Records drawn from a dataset
BEGIN

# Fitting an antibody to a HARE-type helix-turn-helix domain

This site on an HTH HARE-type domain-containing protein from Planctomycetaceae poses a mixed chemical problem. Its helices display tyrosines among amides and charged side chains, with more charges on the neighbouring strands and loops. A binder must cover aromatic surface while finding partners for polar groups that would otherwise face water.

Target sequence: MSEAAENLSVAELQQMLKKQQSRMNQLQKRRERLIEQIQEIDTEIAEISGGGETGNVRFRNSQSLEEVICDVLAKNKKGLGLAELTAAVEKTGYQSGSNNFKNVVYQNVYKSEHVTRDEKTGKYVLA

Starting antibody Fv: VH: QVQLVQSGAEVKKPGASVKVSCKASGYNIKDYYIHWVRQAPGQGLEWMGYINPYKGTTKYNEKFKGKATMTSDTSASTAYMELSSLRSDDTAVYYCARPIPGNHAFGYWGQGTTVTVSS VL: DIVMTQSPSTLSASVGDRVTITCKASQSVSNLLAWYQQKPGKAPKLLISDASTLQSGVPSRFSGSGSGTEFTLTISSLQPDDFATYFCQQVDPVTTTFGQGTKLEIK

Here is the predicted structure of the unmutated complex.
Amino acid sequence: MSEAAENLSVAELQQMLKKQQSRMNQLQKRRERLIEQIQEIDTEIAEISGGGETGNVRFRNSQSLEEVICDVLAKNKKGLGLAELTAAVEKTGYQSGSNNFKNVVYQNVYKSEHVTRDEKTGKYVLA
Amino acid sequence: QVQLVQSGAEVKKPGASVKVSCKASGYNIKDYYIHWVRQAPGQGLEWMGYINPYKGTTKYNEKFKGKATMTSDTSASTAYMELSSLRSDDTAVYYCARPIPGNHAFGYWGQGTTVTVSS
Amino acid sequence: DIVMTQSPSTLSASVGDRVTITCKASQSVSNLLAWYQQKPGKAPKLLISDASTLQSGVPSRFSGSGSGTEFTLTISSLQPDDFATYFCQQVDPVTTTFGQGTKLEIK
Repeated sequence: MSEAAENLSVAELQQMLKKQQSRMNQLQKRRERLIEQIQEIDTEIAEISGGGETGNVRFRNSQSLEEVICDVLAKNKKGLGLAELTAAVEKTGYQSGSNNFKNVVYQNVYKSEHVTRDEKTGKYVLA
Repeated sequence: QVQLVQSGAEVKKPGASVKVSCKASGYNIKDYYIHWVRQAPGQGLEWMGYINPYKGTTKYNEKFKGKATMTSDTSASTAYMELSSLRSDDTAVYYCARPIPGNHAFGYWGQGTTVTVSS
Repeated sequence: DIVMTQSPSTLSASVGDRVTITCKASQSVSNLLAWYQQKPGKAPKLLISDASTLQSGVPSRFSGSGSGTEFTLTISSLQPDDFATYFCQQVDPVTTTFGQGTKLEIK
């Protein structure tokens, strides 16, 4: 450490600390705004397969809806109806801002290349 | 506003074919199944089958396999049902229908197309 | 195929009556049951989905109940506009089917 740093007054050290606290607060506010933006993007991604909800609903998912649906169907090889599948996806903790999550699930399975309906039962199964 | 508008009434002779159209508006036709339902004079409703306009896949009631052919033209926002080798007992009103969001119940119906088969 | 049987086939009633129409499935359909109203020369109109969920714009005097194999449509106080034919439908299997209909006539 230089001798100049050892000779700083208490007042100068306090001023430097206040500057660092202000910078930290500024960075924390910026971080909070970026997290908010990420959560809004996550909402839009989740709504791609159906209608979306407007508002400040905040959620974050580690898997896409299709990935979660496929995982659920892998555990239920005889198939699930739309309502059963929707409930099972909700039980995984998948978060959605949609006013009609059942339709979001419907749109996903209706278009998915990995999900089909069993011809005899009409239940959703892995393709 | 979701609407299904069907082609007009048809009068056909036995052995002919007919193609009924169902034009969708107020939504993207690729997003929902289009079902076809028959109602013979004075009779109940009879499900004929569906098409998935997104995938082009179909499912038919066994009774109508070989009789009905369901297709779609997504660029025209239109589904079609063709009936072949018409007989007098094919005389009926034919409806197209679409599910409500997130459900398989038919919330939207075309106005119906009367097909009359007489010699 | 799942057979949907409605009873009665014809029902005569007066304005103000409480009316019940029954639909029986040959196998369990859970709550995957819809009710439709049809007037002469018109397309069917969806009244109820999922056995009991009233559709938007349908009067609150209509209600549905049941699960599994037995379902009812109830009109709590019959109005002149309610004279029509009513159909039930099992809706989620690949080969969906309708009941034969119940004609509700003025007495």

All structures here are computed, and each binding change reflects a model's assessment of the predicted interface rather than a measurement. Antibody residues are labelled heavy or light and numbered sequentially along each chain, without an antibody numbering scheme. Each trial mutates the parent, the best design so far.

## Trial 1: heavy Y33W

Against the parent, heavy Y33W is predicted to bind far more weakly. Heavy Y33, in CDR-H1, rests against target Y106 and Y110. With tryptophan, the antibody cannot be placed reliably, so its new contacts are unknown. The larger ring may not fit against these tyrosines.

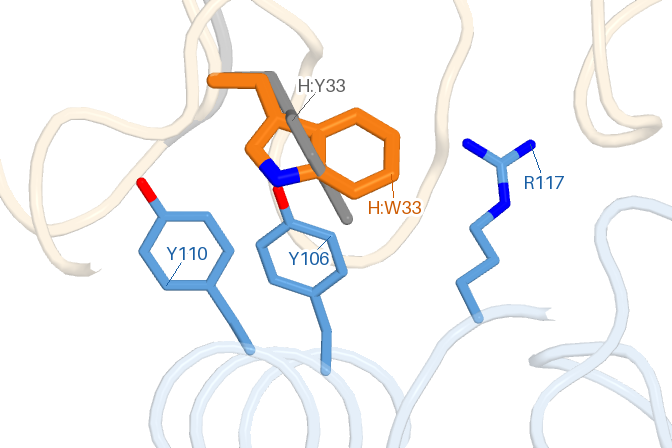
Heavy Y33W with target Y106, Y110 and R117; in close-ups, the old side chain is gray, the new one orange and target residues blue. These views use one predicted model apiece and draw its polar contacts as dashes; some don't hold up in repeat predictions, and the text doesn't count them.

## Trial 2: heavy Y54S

END

REQUIRED ACTION:
Work through the data line by line and state how many lines have the string "contacts"; add nothing else.

EXERCISE RESULT:
2